Blind SA leads march to end ‘book famine’
1 Feb 2021
By Mokgadi Maponya
Blind SA has participated in a march to the Union Buildings, Pretoria to demand, among other things, the right for blind persons’ organisations to translate material into braille and other accessible formats and to import braille books into the country.
The march, which took place on December 10, from the Department of Trade, Industry and Competition (DTIC), was part of efforts by the organisation to exert pressure on President Cyril Ramaphosa to sign the Copyright Amendment Bill (CAB), which seeks to empower blind people to access copyrighted works in accessible formats, into law without further delay.
They were also demanding that the government put the necessary legal mechanisms in place for the government to accede to the Marrakesh Treaty of 2013 which facilitates access to published works for persons who are blind or visually impaired through exceptions to traditional copyright law.
The DTIC took the better part of a decade to draft the CAB, which was passed by Parliament, and sent to President Ramaphosa for his signature in March 2019.
More than a year later, in May 2020, Blind SA instituted legal proceedings in the Constitutional Court against Ramaphosa “to compel him to perform his duties in terms of Section 79 of the Constitution of South Africa vis-à-vis the Copyright Amendment Bill (CAB)”.
In response, the president referred the CAB back to Parliament on the grounds of certain specific constitutional reasons, but this did not include the section that deals with copyright exceptions and limitations for blind, visually impaired and otherwise print disabled persons.
According to Blind SA CEO Jace Nair, this issue has affected the blind community in the sense that it is perpetuating their book famine, restricts their reading choices and limits their access to less than 0.5% of published works.
“We strive to empower and improve the lives of blind citizens. Our braille services division is the largest braille production house in South Africa and the only one to produce material in braille in all 11 official languages,” Nair said.
Ntshavheni Netshituni, SA representative to the International Council on English Braille, says President Ramaphosa confirmed at last year’s State of the Nation Address and at the International Day for Persons with Disabilities that the mainstreaming of persons with disabilities, inclusion, social cohesion and nation building is the priority of government. The empowerment and services for persons with disabilities was highlighted.
“We have excellent legislation and policies, however, the implementation and practice is unsatisfactory.

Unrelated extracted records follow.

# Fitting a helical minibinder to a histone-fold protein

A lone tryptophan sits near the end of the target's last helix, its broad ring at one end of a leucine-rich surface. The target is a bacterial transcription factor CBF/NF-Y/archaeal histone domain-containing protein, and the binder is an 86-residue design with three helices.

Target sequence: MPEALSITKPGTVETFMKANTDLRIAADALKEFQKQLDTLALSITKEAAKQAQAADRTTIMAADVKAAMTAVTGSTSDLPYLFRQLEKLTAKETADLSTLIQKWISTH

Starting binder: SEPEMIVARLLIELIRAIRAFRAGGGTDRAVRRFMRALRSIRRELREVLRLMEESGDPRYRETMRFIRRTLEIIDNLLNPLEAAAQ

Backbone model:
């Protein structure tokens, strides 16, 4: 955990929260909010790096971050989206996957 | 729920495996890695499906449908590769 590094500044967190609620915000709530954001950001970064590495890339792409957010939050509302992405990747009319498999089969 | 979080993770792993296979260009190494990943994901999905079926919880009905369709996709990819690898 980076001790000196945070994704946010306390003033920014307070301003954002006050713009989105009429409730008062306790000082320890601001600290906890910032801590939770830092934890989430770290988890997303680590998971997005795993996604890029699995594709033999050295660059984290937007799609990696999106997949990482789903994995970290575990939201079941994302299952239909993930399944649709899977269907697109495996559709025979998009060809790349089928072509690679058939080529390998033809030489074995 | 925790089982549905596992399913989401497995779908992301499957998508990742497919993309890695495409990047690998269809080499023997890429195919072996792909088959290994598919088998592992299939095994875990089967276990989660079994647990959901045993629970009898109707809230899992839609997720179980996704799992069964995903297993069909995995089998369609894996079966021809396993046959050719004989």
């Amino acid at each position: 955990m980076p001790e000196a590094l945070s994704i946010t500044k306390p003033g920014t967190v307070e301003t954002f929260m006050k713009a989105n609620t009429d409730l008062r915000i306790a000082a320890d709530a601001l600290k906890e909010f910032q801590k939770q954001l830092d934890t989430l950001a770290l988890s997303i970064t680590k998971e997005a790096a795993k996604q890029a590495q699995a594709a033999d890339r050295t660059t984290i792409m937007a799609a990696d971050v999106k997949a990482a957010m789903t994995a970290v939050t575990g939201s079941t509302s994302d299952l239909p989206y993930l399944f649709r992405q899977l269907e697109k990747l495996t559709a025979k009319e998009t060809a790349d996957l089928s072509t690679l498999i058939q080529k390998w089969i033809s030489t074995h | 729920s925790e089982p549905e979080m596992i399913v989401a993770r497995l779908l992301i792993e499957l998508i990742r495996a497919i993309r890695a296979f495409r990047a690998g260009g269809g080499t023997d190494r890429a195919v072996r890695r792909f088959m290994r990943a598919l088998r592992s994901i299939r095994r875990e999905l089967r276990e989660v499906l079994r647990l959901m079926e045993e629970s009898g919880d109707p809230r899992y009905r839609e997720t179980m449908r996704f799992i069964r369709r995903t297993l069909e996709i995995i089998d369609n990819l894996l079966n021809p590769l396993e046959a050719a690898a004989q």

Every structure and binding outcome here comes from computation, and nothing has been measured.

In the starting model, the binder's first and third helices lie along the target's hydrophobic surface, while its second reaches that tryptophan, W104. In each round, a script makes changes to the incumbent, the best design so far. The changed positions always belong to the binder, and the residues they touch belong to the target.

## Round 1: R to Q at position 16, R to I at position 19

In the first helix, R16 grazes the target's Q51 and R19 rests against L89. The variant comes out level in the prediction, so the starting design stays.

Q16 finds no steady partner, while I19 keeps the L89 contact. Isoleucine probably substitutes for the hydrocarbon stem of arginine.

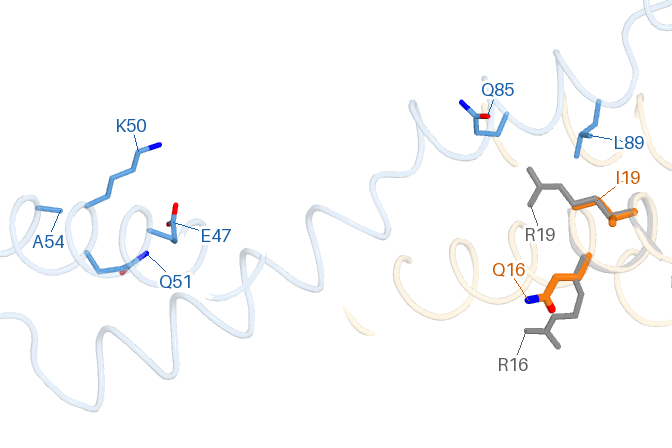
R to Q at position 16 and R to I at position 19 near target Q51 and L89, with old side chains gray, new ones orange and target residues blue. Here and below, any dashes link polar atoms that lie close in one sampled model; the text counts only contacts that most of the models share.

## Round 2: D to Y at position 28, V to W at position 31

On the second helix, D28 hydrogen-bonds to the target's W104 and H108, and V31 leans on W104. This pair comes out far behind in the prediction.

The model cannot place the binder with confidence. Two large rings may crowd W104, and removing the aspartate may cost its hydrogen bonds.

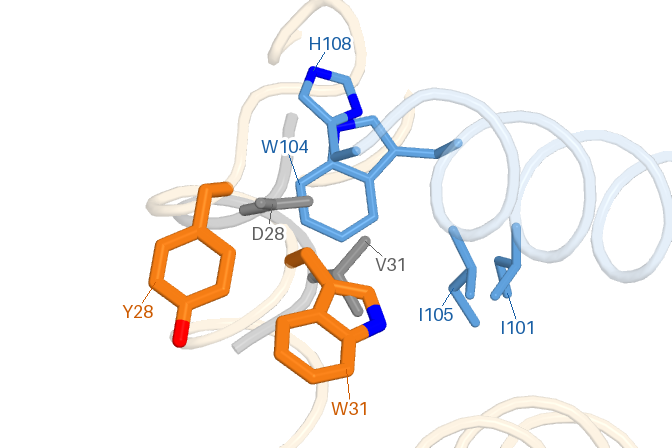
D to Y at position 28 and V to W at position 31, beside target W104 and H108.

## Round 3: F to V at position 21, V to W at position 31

Blind and partially sighted people’s basic rights are violated,” Netshituni told ThisAbility.
He added that learners do not have access to accessible learner, teacher support materials and assistive devices such as braille writing machines and low vision aids.
“Only 3% of blind and partially sighted people are employed. Government departments at all three spheres are not achieving the old targets of 2% employment and 4% learnerships/internships, let alone the revised targets of 7%,” Netshituni said.
In its memorandum to the DTIC and the Speaker of Parliament shared during the march, Blind SA requested a response by Parliament by the end of January, indicating a proposed way forward to achieve a resolution of these issues.